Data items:
____

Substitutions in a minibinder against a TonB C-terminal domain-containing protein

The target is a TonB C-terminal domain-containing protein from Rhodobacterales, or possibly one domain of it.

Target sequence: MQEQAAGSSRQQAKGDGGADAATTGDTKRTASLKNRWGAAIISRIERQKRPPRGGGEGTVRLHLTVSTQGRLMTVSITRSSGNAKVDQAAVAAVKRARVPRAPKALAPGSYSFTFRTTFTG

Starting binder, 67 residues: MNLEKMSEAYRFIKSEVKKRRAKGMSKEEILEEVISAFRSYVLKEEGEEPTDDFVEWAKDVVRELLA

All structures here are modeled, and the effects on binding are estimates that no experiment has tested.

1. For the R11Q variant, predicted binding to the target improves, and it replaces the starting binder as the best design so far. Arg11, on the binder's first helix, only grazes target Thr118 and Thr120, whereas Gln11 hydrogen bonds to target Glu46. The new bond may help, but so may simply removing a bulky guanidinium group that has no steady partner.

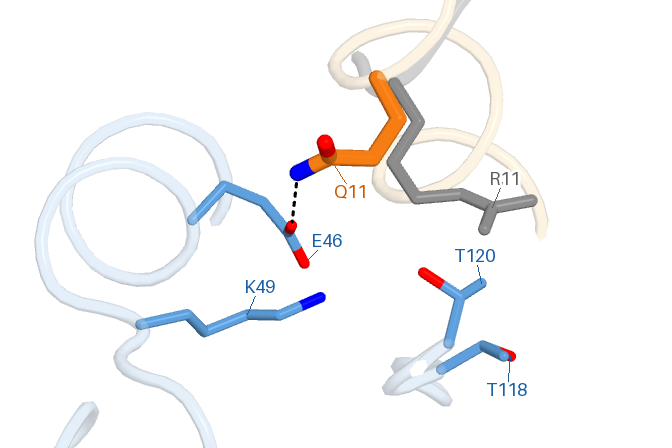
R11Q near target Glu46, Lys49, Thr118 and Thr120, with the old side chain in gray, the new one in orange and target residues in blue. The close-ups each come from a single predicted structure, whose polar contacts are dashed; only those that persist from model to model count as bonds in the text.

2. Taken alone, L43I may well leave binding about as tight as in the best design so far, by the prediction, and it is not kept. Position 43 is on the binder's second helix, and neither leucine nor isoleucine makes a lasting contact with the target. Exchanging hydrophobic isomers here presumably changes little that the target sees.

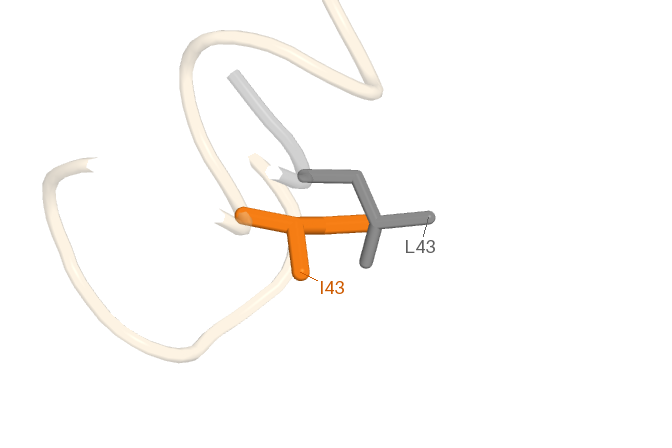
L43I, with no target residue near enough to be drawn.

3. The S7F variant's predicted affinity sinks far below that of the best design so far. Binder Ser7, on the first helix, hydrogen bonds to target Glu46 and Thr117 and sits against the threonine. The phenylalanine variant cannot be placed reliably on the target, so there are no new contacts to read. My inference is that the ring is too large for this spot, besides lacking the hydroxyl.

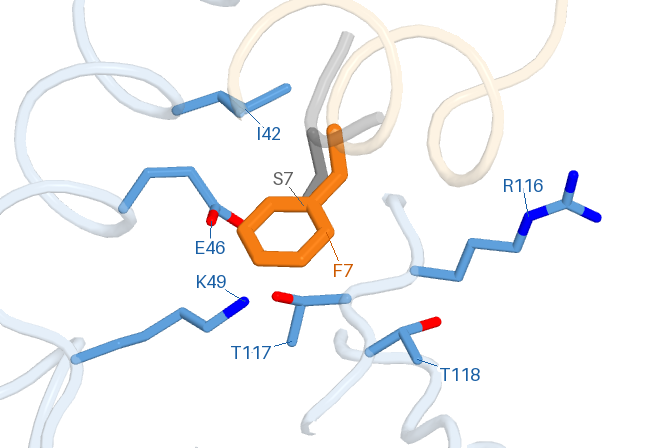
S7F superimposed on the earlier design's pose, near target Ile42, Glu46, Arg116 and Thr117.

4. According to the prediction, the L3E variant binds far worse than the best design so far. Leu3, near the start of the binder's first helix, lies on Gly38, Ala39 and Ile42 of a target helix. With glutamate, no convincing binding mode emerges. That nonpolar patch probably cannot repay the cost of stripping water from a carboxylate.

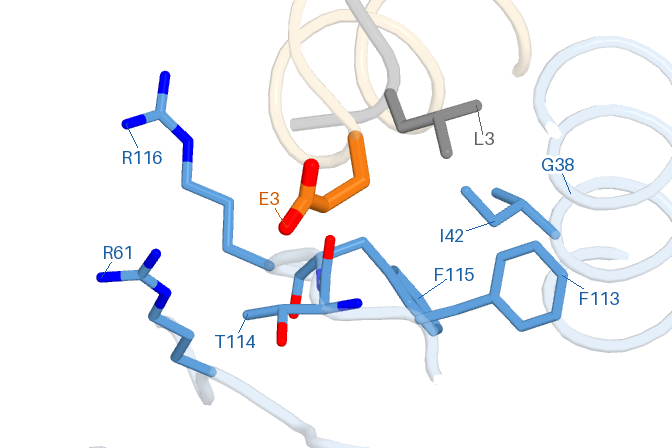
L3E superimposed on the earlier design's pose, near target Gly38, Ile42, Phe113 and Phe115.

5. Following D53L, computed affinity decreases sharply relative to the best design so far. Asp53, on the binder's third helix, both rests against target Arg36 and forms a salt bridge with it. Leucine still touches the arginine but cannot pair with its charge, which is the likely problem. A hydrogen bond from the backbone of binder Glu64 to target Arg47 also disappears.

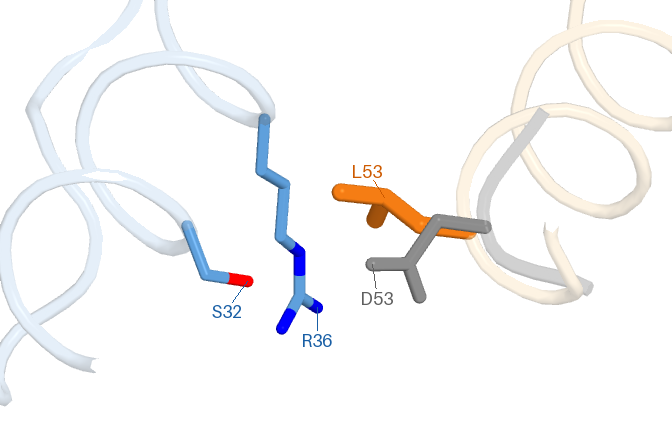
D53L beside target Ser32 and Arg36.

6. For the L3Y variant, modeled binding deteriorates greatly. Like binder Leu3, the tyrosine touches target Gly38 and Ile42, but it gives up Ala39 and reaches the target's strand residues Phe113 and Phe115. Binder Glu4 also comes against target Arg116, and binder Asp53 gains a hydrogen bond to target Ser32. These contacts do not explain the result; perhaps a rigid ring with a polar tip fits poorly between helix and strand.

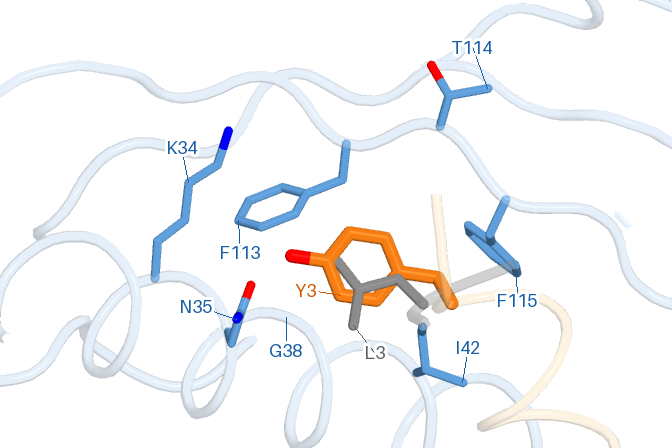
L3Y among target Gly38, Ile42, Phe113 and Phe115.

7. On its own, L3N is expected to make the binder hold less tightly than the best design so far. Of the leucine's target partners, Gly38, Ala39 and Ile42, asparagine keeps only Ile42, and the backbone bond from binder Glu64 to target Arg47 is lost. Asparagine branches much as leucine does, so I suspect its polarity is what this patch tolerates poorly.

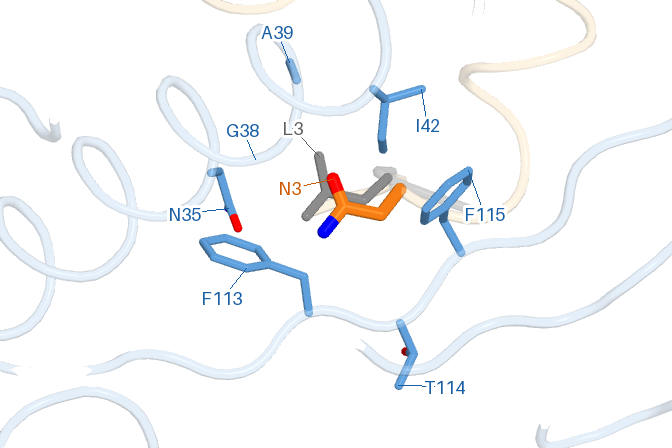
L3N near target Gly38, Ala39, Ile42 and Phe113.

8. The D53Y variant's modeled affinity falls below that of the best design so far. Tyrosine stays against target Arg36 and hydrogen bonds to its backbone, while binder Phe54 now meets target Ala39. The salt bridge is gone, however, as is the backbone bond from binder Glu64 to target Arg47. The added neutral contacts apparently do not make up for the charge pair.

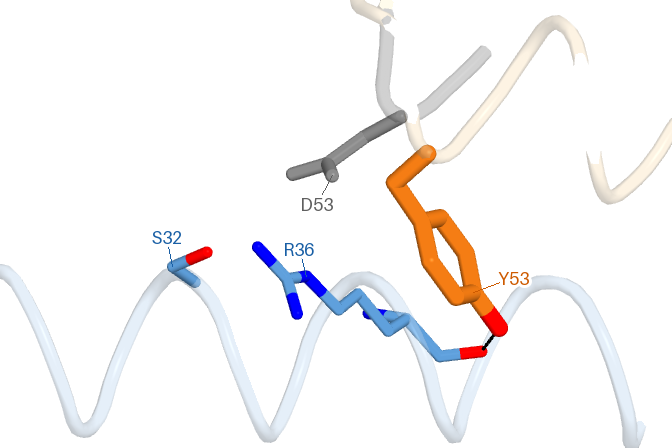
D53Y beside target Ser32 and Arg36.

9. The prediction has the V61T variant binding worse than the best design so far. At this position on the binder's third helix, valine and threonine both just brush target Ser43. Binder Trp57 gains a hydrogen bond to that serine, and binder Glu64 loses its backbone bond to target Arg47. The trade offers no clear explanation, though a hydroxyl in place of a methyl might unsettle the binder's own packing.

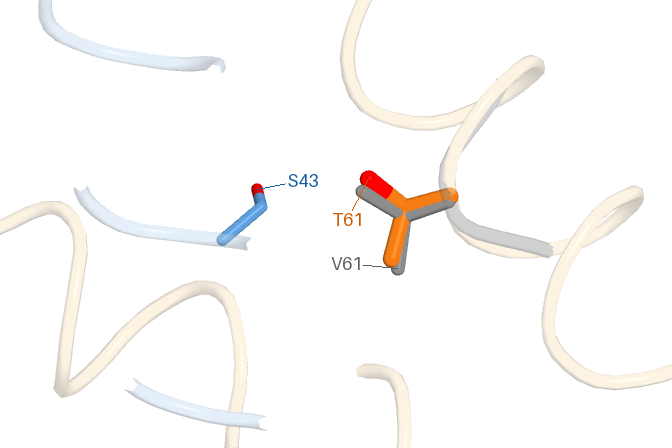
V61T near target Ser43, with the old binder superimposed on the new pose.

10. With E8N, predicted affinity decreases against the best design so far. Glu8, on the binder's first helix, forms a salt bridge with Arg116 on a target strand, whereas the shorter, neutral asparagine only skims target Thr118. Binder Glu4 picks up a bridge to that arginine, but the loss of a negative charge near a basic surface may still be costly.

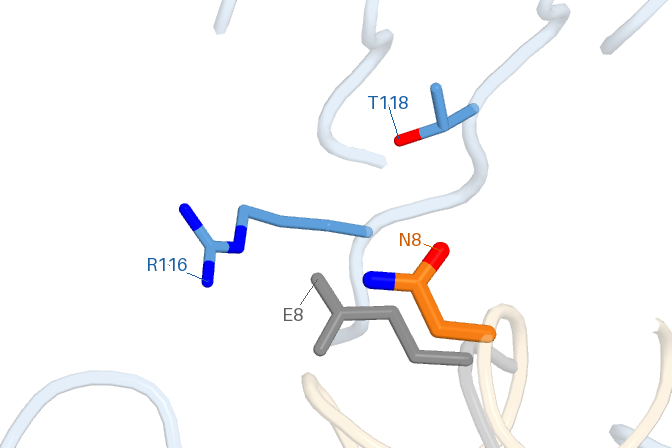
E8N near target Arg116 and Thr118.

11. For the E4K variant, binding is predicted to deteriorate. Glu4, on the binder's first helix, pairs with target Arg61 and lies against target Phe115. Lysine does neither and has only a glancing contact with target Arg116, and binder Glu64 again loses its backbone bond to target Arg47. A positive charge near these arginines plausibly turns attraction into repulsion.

____

AIM OF THE TASK
Look above for the line with "L43I, with no" and the line with "3. The S7F variant's". Write out those two lines and all the lines between them, exactly, and no others.

SOLUTION TO THE PROBLEM
L43I, with no target residue near enough to be drawn.

3. The S7F variant's predicted affinity sinks far below that of the best design so far. Binder Ser7, on the first helix, hydrogen bonds to target Glu46 and Thr117 and sits against the threonine. The phenylalanine variant cannot be placed reliably on the target, so there are no new contacts to read. My inference is that the ring is too large for this spot, besides lacking the hydroxyl.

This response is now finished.